▸ Task requirements
Filter the listing below down to the lines holding the word "from", and copy those lines.

Input material START

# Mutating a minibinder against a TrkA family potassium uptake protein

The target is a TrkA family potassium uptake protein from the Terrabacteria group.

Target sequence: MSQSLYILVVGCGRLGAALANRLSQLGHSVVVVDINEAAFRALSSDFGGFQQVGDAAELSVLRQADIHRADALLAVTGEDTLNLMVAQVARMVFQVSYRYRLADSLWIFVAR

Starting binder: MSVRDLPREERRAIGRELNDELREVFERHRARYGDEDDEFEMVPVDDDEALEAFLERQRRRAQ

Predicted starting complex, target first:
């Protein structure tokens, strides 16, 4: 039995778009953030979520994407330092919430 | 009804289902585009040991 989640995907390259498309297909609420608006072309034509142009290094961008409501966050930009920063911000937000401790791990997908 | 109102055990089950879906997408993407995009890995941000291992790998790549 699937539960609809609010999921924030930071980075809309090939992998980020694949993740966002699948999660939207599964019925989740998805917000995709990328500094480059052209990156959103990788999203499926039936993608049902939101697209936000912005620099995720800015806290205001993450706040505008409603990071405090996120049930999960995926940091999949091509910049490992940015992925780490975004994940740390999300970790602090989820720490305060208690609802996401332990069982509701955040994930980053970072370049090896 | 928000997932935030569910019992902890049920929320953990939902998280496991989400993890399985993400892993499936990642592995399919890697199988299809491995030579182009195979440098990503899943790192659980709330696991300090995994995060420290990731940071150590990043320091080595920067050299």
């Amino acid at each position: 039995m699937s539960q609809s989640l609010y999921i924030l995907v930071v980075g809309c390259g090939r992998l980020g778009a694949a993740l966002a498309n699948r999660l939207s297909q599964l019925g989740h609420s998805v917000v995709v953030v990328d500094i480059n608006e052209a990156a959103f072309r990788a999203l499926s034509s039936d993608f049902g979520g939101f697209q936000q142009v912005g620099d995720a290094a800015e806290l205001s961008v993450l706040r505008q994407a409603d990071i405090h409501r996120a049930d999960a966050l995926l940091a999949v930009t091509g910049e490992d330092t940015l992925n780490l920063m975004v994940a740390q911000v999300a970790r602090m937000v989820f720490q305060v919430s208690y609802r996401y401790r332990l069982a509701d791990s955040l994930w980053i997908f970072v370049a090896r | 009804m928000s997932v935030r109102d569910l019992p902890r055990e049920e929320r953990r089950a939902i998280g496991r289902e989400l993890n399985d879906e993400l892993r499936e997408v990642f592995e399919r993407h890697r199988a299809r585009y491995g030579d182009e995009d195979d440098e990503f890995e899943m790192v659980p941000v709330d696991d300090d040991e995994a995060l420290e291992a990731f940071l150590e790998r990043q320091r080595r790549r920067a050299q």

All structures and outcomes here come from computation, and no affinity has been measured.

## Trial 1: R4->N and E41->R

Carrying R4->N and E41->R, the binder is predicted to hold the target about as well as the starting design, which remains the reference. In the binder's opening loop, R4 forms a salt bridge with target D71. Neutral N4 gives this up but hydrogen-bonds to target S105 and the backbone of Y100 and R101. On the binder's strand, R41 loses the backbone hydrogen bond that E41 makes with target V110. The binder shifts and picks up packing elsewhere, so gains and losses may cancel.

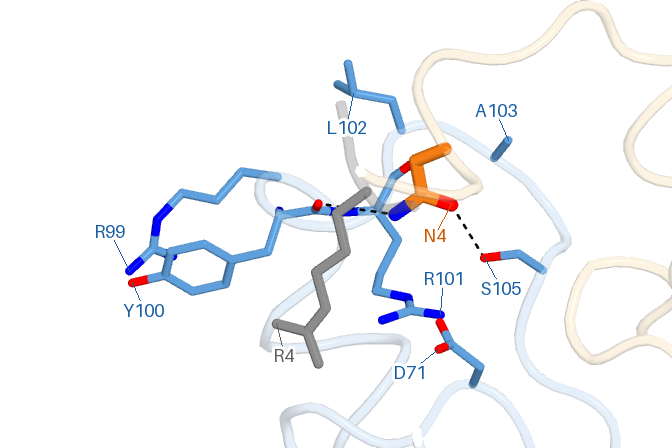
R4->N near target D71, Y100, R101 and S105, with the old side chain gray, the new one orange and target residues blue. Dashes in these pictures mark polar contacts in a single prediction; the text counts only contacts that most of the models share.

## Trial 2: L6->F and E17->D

Input material END
Input material START

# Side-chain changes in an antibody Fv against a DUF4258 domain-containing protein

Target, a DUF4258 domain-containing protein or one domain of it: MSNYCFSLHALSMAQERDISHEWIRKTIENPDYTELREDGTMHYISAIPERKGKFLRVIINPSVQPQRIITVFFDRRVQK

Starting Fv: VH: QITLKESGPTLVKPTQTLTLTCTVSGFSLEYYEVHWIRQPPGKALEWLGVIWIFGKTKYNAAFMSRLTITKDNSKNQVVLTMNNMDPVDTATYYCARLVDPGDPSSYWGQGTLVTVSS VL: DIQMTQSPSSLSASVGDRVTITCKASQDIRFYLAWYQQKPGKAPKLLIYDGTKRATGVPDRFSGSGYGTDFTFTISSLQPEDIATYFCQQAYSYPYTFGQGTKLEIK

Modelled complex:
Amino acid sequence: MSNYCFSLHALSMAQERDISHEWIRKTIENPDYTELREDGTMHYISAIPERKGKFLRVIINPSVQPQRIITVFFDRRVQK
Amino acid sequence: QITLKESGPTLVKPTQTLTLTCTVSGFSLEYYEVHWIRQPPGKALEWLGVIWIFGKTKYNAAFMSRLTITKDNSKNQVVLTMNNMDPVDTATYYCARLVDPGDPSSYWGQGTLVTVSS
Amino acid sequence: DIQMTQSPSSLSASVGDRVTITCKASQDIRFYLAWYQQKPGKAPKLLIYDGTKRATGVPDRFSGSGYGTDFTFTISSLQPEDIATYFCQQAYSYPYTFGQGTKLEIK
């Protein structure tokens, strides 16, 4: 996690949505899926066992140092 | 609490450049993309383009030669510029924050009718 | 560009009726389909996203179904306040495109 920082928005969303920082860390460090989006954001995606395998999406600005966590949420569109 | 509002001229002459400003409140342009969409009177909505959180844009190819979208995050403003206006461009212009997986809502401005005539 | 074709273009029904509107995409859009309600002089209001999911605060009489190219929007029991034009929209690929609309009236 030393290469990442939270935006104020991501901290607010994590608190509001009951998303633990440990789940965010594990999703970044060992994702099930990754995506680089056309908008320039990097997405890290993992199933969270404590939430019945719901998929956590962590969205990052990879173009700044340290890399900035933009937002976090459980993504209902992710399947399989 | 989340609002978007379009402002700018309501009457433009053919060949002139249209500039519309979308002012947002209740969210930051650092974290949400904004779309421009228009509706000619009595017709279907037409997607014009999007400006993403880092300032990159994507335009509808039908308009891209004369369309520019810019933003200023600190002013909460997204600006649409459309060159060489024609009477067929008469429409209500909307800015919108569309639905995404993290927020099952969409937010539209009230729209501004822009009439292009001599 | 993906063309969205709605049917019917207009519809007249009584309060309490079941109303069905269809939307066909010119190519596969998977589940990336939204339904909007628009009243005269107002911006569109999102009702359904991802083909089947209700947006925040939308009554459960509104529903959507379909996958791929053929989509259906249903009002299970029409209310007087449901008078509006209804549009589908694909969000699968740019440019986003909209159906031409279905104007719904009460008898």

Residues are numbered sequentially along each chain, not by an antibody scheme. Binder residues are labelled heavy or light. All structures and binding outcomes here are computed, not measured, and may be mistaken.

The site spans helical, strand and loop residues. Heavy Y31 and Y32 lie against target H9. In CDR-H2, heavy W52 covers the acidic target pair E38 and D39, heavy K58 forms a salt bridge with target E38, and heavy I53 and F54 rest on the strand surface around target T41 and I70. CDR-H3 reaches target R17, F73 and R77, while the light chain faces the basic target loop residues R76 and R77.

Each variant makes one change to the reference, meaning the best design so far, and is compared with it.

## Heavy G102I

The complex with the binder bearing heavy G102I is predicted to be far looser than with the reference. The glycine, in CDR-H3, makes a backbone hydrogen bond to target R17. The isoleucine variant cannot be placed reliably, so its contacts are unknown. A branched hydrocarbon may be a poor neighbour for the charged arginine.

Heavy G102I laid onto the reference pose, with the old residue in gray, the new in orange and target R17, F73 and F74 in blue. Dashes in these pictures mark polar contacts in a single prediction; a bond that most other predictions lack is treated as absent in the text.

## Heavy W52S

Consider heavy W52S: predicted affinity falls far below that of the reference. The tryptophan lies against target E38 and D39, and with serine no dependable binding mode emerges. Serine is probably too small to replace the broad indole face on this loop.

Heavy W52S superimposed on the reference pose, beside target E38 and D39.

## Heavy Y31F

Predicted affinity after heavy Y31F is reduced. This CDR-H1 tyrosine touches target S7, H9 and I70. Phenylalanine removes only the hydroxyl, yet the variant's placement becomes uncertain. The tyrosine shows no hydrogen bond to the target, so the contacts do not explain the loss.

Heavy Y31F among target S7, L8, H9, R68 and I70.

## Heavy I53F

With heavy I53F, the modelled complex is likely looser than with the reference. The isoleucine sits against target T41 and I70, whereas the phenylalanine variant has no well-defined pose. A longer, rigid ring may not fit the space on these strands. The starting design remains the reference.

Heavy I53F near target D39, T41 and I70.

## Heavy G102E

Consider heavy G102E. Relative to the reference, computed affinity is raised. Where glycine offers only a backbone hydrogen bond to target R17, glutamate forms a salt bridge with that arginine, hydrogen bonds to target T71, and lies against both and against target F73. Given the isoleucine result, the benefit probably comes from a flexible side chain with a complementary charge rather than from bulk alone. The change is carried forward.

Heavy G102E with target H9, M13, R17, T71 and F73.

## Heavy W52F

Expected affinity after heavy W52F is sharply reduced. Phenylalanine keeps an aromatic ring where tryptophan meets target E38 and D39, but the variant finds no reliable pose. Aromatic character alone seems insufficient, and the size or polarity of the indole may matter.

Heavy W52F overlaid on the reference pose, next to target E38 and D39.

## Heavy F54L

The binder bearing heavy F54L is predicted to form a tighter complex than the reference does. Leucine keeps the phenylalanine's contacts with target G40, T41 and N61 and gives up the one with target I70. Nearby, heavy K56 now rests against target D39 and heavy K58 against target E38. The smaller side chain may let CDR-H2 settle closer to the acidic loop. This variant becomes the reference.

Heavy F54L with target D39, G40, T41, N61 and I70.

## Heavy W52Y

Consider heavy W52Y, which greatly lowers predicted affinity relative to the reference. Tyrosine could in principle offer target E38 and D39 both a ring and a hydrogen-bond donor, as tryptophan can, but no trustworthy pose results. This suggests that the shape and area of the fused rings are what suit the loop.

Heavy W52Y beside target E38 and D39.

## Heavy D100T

Input material END

▸ Expected answer
The target is a TrkA family potassium uptake protein from the Terrabacteria group.
All structures and outcomes here come from computation, and no affinity has been measured.
Consider heavy G102E. Relative to the reference, computed affinity is raised. Where glycine offers only a backbone hydrogen bond to target R17, glutamate forms a salt bridge with that arginine, hydrogen bonds to target T71, and lies against both and against target F73. Given the isoleucine result, the benefit probably comes from a flexible side chain with a complementary charge rather than from bulk alone. The change is carried forward.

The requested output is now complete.